The experimental assay, described in npj Precision Oncology, was designed to overcome one of the major limitations of current liquid biopsy technologies: the difficulty of detecting tiny amounts of circulating tumor DNA (ctDNA) in patients with early-stage disease. Instead of relying on conventional PCR or next-generation sequencing (NGS), the platform selectively amplifies mutant KRAS, which produces a strong plasmon-enhanced fluorescence signal.
The test targets KRAS mutations in codons 12, 13, 61, and 146 – biomarkers routinely used to guide anti-EGFR therapy decisions in colorectal cancer. Unlike many existing assays that require separate probes for individual variants, the new approach uses a single primer-probe set to detect all mutations within each target codon, simplifying assay design while maintaining specificity.
Researchers evaluated paired tissue, plasma, and urine samples from 58 patients, including 39 with malignant colorectal tumors, most of whom had stage 0-II disease.

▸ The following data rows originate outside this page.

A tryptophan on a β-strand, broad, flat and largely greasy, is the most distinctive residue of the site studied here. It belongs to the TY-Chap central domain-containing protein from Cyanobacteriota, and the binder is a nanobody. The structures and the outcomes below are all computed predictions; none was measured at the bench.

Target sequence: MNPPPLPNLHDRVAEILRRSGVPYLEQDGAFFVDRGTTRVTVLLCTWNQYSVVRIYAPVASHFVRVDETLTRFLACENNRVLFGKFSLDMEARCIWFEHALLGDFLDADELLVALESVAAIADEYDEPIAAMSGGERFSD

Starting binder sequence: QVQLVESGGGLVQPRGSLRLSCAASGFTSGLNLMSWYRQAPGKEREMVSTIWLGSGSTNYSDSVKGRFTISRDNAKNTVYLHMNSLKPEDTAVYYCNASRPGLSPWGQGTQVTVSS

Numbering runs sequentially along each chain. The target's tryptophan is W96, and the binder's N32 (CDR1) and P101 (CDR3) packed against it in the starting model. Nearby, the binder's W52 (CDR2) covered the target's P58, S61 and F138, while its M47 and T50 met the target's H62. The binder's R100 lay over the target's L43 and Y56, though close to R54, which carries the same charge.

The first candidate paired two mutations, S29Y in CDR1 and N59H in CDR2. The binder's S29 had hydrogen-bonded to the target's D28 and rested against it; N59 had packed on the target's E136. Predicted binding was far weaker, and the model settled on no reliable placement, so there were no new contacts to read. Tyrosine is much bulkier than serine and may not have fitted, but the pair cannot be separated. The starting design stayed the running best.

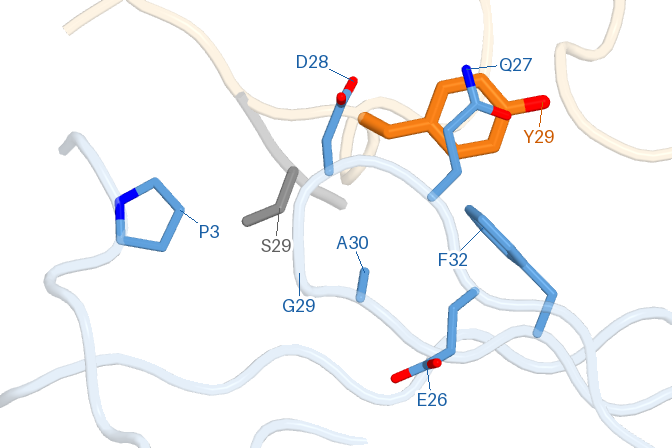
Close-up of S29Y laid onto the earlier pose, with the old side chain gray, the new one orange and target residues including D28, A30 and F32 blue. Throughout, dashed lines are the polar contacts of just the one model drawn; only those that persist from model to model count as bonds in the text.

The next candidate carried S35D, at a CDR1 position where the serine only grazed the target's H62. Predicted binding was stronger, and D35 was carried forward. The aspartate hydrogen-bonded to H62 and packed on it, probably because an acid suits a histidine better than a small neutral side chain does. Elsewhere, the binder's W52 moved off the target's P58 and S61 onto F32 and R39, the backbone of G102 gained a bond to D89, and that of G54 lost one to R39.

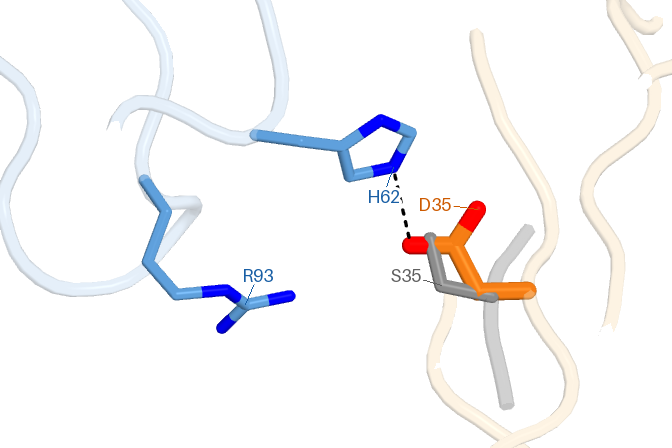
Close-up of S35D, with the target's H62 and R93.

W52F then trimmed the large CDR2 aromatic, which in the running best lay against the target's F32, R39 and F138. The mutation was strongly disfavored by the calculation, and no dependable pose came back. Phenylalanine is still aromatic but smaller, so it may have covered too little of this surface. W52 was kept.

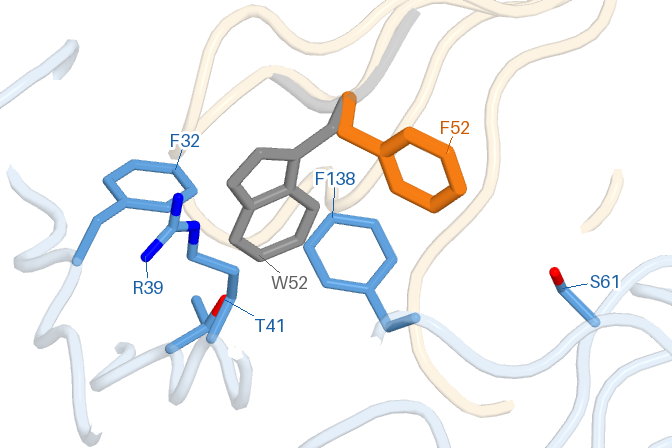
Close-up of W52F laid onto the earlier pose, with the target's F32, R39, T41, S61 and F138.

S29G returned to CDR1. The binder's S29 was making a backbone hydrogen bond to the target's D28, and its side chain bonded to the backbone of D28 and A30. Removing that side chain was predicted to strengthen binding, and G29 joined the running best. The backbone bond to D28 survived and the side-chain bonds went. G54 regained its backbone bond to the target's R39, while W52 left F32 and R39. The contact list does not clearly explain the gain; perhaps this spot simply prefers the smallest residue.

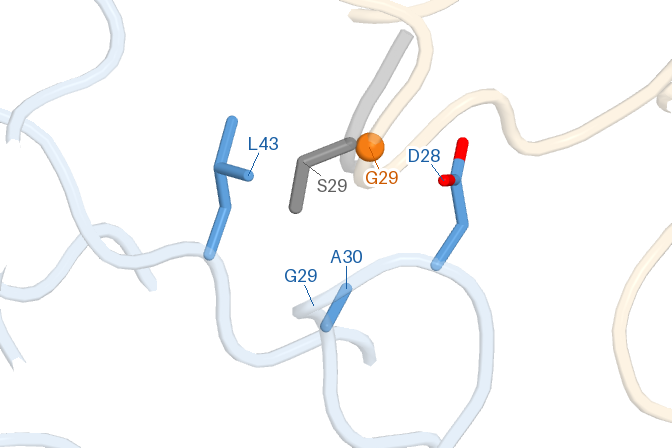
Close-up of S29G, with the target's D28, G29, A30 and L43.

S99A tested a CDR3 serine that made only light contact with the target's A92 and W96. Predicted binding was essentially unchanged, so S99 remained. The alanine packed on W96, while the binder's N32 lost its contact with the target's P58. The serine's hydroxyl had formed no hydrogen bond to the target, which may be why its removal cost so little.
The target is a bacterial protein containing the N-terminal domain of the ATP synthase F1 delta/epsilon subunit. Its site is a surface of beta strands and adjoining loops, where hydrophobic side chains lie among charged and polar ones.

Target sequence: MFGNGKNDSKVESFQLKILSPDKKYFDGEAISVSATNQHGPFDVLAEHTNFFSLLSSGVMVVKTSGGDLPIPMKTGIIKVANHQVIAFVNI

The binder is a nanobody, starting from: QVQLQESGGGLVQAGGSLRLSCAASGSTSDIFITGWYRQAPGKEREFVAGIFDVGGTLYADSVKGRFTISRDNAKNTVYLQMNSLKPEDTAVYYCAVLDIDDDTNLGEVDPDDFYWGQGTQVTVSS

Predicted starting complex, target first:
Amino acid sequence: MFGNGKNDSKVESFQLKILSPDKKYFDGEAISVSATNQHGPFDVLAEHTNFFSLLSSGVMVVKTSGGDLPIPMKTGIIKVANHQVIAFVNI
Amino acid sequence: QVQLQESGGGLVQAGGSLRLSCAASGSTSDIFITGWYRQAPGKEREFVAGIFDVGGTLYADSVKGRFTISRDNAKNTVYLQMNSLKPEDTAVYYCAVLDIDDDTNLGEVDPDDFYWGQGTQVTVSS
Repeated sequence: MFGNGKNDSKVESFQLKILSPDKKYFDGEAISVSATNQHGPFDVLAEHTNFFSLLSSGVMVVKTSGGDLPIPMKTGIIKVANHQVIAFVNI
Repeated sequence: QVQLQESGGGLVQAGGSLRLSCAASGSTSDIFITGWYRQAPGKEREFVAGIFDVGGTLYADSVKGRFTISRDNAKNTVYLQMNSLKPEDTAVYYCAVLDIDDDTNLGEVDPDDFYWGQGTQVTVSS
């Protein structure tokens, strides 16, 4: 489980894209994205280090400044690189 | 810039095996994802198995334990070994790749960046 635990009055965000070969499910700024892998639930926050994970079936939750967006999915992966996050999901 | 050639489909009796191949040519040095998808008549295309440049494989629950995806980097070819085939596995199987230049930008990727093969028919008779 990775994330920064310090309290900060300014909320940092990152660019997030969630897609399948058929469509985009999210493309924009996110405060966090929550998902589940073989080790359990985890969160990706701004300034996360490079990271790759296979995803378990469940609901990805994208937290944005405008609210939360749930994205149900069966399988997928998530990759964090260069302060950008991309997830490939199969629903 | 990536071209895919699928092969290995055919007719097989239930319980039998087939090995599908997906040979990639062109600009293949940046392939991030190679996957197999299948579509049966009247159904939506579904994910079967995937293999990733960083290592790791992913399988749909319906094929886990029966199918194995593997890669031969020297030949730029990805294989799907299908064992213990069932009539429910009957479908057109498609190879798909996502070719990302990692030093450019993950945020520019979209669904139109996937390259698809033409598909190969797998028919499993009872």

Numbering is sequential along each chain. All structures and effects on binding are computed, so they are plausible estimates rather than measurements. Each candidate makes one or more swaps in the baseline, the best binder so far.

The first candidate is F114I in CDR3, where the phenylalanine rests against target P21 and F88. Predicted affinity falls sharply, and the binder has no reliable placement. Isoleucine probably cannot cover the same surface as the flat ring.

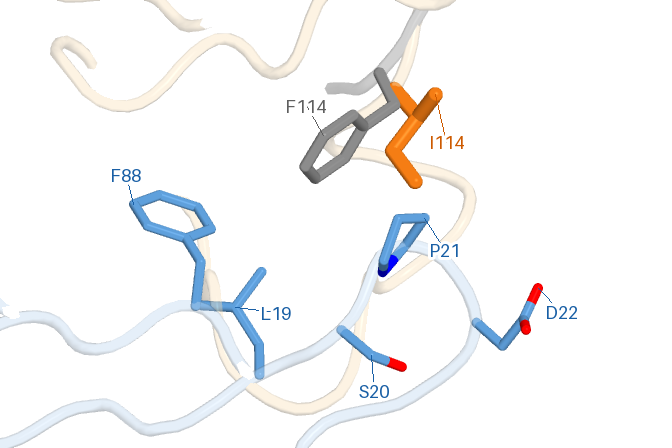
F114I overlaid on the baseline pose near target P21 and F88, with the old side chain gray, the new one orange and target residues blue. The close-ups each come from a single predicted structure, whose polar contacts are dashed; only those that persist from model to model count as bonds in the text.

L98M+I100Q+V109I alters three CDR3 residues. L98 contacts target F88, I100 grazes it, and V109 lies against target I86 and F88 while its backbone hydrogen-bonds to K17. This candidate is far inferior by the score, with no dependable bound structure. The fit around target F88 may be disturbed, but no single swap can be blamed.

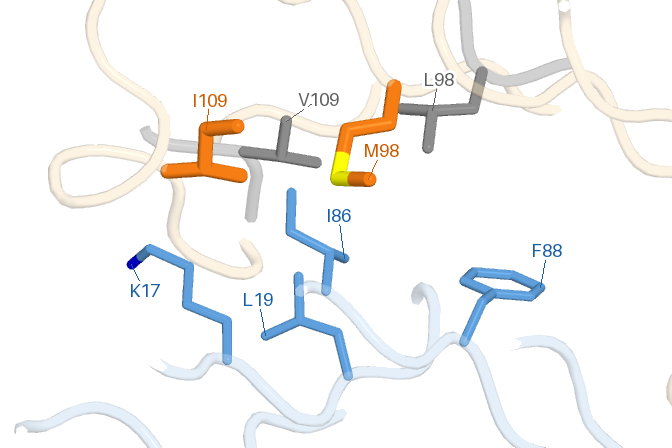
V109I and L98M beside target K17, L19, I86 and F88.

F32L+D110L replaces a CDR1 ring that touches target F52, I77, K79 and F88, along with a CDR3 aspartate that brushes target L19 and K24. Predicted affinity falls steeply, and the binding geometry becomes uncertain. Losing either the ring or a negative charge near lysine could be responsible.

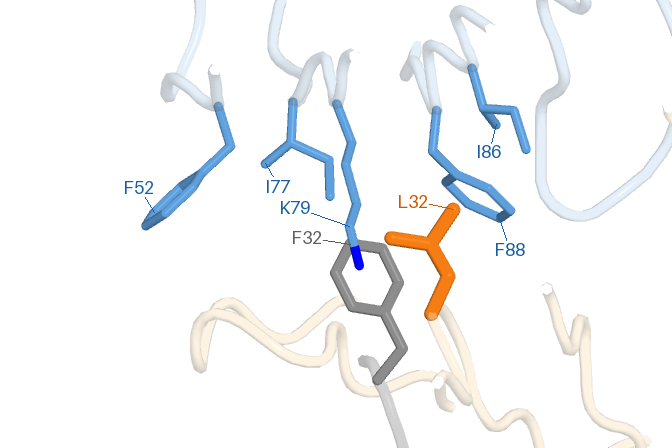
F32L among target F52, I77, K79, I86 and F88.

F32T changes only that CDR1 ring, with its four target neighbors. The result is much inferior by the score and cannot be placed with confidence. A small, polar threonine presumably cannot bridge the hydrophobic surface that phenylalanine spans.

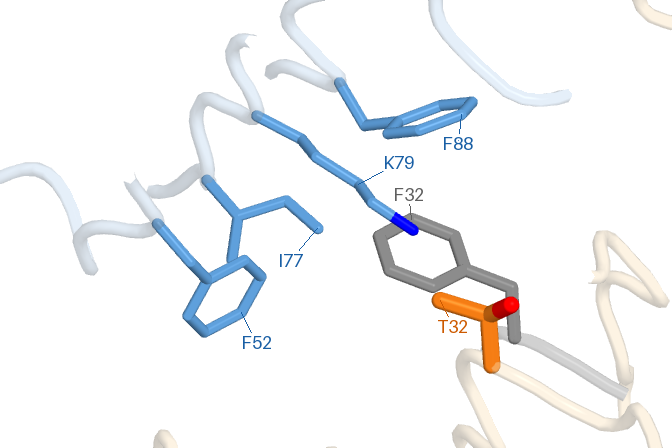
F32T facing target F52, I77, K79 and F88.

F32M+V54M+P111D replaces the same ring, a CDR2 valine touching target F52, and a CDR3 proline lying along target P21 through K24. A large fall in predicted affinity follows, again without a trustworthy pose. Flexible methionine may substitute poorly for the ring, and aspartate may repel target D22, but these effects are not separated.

The microarray showed complete concordance with tissue KRAS status in all malignant mutation-positive tissue samples. In plasma, agreement was high but not perfect because a small number of tissue-negative cases produced positive results. In urine, increasing the amount of input DNA restored complete agreement between urine and tissue findings in malignant cases. Benign tumors rarely produced detectable mutations in blood or urine despite harboring KRAS alterations in tissue, consistent with lower ctDNA release rather than analytical failure.
The study also compared the platform with commercial assays. A tissue-approved PCR kit failed to detect plasma mutations in the evaluated malignant cases, while a research-use PCR assay identified more mutations but generated a substantial number of apparent false positives. Conventional liquid biopsy NGS likewise failed to detect plasma KRAS mutations in the predominantly early-stage cohort.
Although the findings require validation in larger, independent studies before clinical adoption, the work points toward a new generation of liquid biopsy assays capable of detecting molecular biomarkers earlier in disease. For clinical laboratories, improved analytical sensitivity without sacrificing specificity could expand the role of non-invasive testing for companion diagnostics, minimal residual disease monitoring, and longitudinal surveillance in colorectal cancer.